## PROBLEM
When you reach the line in the data below that contains "S54→Q, shown with target E81, R106 and E113.", please start repeating lines exactly, and stop after the line that contains "## Design 3: S52→L and L104→G", repeating nothing else.

----- DATASET RECORDS -----

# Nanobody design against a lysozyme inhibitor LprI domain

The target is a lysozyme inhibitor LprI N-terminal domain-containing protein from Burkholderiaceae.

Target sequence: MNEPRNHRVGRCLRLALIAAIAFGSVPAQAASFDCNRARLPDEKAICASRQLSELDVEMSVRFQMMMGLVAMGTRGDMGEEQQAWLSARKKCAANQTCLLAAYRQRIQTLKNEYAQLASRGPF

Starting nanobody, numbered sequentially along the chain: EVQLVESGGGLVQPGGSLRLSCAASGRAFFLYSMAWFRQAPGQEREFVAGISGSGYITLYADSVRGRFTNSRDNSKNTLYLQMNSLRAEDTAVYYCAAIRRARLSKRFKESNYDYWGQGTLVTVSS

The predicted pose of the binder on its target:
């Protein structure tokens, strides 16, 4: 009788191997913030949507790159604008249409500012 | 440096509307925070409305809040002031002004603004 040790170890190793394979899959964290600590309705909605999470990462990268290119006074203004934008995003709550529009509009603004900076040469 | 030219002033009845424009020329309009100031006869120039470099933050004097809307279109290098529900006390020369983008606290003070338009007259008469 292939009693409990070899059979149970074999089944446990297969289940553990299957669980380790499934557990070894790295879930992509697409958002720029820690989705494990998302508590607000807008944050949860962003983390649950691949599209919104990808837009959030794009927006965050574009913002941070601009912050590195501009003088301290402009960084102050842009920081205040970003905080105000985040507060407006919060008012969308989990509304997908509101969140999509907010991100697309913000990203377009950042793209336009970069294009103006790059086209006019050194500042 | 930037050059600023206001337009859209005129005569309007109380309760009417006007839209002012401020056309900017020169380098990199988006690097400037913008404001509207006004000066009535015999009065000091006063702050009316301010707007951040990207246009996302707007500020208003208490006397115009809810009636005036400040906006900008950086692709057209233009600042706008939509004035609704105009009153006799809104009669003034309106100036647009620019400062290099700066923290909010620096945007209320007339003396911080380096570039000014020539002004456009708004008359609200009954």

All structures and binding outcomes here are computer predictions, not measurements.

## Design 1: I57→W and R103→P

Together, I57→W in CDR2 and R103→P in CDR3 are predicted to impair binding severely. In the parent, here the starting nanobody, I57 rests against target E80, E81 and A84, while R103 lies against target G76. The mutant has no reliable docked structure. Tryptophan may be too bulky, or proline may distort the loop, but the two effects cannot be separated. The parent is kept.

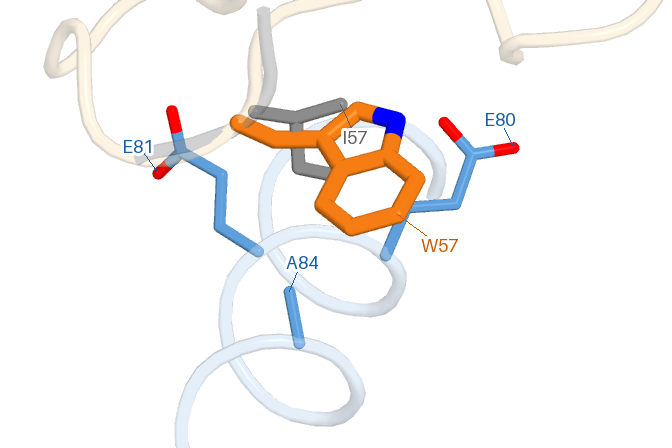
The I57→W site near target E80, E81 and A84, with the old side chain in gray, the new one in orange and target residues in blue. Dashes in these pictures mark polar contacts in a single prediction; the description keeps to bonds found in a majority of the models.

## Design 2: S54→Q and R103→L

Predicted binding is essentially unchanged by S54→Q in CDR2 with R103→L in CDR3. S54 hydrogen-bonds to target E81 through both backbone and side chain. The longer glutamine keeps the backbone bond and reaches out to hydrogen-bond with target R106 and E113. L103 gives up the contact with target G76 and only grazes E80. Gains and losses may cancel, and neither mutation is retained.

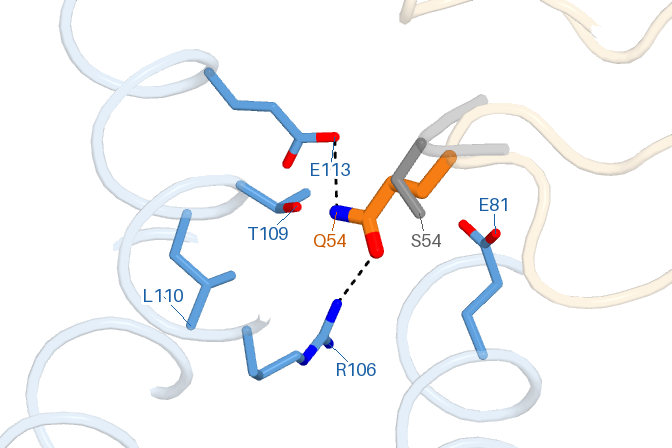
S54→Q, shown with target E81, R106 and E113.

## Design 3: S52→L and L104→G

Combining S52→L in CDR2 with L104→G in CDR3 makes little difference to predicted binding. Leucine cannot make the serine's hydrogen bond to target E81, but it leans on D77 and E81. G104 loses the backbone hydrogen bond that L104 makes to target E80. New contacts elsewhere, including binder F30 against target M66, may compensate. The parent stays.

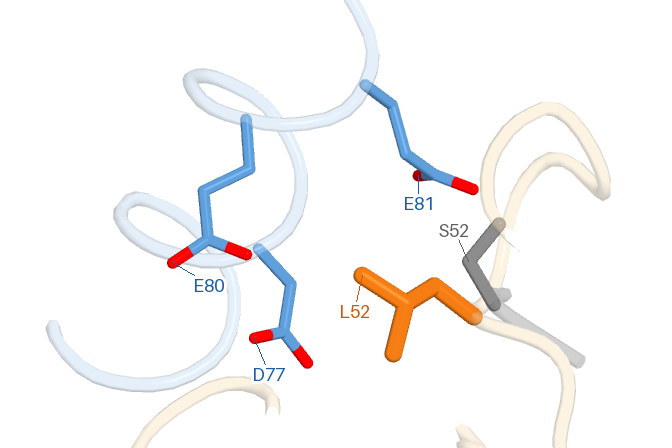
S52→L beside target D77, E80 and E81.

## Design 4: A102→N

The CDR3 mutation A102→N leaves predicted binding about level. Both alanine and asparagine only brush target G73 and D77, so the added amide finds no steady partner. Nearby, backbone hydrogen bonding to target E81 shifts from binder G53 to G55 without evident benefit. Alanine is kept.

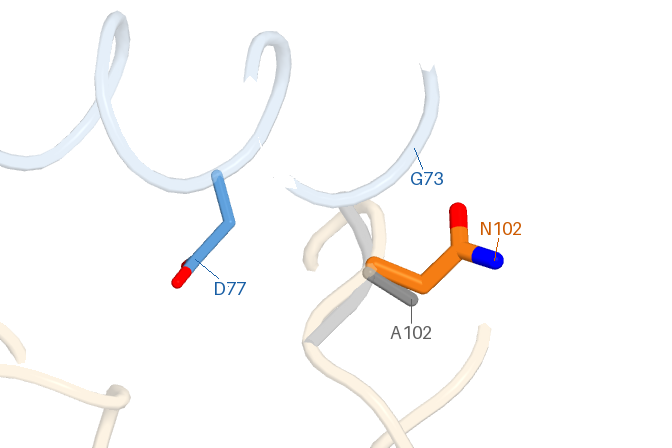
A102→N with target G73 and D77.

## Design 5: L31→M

-----

## ANSWER BOX
S54→Q, shown with target E81, R106 and E113.

## Design 3: S52→L and L104→G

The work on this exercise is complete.